- _Problem details_:
Examine the records and identify each line that includes the string "bonded". Copy those lines.

The input Block Start

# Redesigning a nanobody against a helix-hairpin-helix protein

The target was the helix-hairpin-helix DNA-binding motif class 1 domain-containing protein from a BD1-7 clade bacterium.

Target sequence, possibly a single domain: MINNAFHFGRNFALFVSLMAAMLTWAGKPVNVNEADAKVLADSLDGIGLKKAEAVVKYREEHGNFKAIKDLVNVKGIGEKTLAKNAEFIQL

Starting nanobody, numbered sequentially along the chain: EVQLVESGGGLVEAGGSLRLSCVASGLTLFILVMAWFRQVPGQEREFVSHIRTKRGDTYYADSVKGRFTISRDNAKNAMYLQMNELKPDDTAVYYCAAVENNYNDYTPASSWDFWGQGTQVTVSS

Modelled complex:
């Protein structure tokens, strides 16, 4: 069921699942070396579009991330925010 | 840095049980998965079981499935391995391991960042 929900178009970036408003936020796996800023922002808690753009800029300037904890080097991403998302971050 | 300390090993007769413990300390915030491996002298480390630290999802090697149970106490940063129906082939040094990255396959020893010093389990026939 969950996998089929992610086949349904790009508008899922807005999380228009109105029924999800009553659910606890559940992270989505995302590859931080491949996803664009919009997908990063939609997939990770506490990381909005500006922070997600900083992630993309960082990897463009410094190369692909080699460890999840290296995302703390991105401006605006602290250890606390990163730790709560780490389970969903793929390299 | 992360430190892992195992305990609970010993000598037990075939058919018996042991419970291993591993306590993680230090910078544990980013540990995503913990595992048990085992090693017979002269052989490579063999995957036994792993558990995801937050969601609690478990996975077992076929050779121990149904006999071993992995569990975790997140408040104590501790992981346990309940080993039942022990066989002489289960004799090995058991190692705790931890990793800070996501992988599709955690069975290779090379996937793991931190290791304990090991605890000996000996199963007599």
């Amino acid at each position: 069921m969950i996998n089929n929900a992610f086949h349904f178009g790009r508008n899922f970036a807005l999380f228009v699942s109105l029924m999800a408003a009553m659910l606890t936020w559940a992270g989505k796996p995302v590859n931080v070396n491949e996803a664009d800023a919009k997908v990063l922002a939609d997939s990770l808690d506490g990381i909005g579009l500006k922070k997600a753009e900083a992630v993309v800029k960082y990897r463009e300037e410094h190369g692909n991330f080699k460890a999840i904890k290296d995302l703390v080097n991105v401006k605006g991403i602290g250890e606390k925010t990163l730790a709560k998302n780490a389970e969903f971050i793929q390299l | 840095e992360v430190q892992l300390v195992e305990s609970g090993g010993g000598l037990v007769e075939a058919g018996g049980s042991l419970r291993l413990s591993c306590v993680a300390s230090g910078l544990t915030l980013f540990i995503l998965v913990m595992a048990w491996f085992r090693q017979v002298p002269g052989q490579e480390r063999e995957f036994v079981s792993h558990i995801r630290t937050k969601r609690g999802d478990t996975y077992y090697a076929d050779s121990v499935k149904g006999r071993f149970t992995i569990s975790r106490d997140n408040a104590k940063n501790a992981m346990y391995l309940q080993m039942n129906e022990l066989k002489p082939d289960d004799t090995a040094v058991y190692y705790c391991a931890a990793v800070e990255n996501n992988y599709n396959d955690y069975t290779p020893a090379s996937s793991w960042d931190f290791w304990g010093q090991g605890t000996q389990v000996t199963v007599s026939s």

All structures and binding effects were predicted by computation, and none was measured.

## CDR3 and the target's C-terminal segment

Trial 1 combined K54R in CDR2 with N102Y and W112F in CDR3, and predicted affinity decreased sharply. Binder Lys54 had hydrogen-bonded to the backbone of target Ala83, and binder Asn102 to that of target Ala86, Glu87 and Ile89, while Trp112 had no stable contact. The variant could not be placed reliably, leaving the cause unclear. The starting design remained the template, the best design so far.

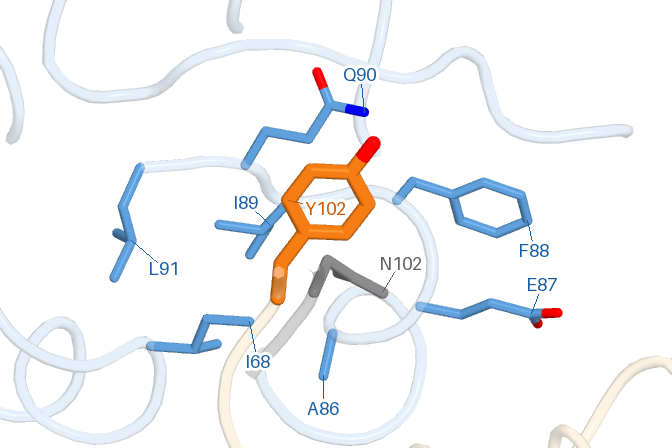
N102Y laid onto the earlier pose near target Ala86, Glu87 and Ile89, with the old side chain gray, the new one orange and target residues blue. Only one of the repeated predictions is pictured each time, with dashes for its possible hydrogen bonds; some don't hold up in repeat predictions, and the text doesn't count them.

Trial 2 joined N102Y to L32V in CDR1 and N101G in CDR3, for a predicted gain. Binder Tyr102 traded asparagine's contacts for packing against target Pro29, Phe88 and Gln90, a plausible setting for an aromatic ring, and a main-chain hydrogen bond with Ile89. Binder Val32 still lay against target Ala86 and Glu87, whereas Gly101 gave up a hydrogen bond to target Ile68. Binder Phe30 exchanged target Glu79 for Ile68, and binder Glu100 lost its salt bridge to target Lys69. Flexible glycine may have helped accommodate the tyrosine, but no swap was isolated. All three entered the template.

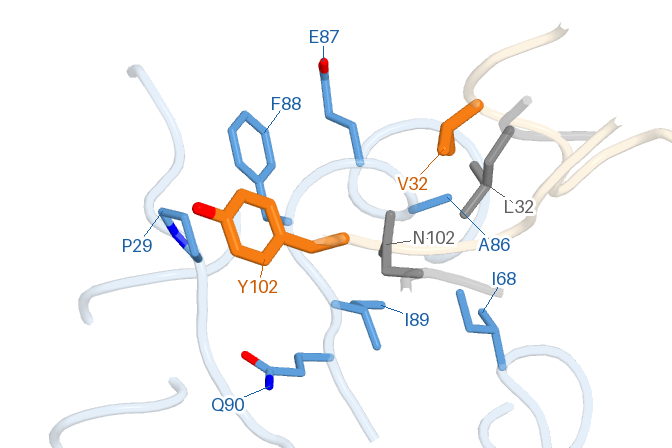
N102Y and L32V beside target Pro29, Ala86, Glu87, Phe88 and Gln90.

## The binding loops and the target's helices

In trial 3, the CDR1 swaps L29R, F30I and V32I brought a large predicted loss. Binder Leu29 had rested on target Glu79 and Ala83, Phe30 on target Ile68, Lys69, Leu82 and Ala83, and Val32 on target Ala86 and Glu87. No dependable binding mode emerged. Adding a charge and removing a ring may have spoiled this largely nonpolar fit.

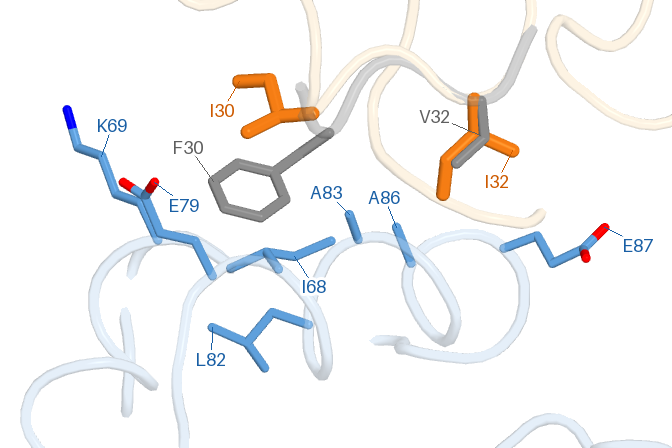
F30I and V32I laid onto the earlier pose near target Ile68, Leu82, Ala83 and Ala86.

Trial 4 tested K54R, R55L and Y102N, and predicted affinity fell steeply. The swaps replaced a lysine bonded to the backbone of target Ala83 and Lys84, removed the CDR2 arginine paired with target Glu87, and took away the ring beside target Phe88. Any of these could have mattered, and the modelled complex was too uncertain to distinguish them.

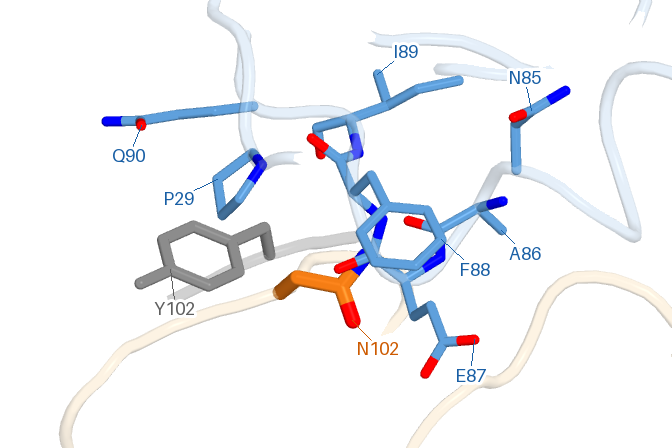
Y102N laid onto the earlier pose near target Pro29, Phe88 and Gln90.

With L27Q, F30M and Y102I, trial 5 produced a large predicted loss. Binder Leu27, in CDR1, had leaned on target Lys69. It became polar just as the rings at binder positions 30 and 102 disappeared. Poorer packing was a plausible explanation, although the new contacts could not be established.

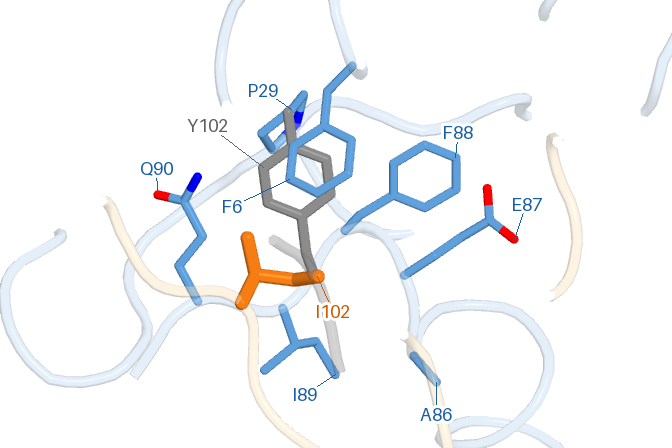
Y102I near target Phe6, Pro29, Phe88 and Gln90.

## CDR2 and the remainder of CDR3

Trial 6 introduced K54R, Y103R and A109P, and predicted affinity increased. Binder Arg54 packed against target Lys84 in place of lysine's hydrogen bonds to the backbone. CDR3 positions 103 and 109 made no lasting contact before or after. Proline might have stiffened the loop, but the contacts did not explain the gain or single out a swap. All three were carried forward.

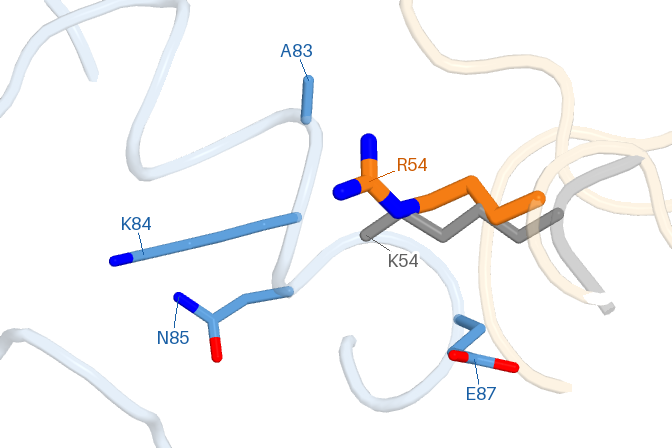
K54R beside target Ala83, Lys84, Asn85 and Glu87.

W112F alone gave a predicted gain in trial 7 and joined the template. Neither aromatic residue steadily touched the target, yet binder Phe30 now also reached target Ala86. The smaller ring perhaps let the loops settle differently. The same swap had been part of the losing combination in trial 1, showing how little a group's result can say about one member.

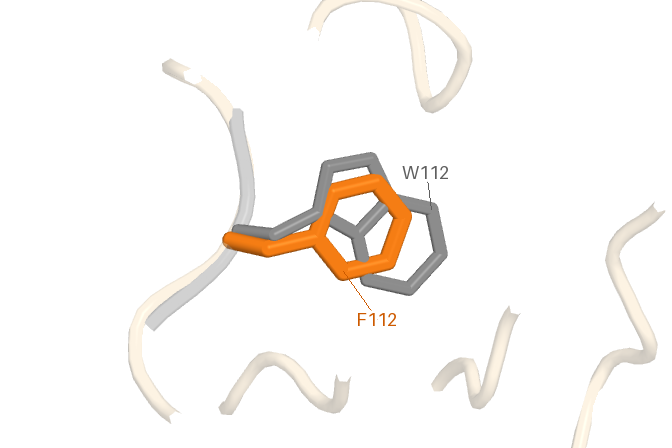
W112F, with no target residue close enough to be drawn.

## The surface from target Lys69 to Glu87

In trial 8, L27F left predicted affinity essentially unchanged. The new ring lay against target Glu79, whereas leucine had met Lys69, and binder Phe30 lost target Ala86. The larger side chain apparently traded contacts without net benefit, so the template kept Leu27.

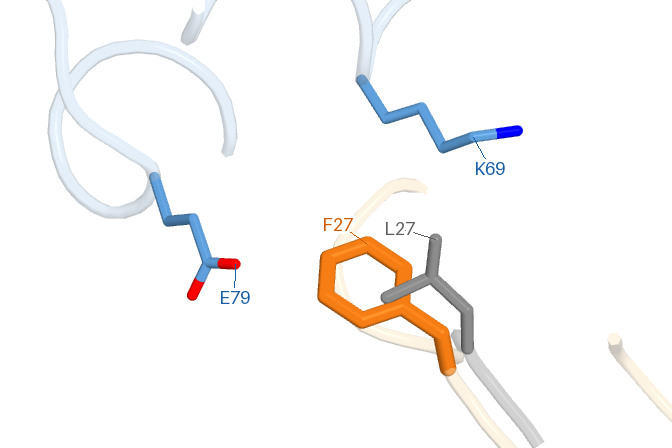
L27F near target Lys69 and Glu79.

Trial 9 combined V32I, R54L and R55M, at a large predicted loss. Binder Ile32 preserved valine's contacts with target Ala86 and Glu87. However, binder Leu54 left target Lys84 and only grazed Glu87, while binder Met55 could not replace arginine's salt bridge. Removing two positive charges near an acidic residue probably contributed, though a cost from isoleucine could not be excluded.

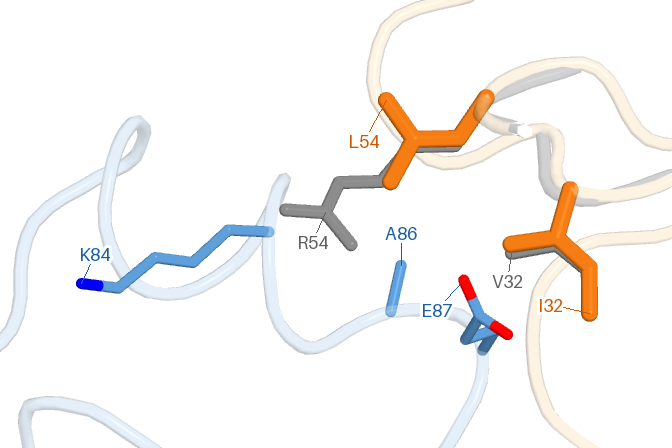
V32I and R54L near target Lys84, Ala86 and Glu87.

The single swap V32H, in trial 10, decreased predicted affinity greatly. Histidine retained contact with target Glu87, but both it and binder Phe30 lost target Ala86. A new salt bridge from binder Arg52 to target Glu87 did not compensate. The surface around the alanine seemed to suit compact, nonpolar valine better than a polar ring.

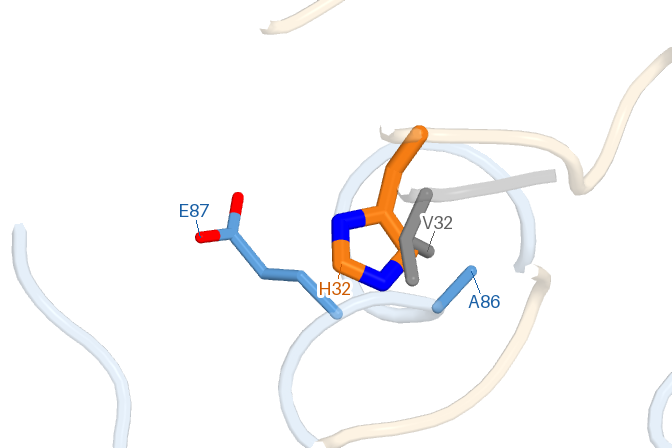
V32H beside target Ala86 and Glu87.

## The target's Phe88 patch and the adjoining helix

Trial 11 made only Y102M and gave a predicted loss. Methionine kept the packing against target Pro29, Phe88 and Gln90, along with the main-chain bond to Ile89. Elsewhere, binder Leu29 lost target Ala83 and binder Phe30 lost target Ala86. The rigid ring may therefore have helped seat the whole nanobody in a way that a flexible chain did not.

The input Block End

- _Task output_:
Trial 1 combined K54R in CDR2 with N102Y and W112F in CDR3, and predicted affinity decreased sharply. Binder Lys54 had hydrogen-bonded to the backbone of target Ala83, and binder Asn102 to that of target Ala86, Glu87 and Ile89, while Trp112 had no stable contact. The variant could not be placed reliably, leaving the cause unclear. The starting design remained the template, the best design so far.
Trial 4 tested K54R, R55L and Y102N, and predicted affinity fell steeply. The swaps replaced a lysine bonded to the backbone of target Ala83 and Lys84, removed the CDR2 arginine paired with target Glu87, and took away the ring beside target Phe88. Any of these could have mattered, and the modelled complex was too uncertain to distinguish them.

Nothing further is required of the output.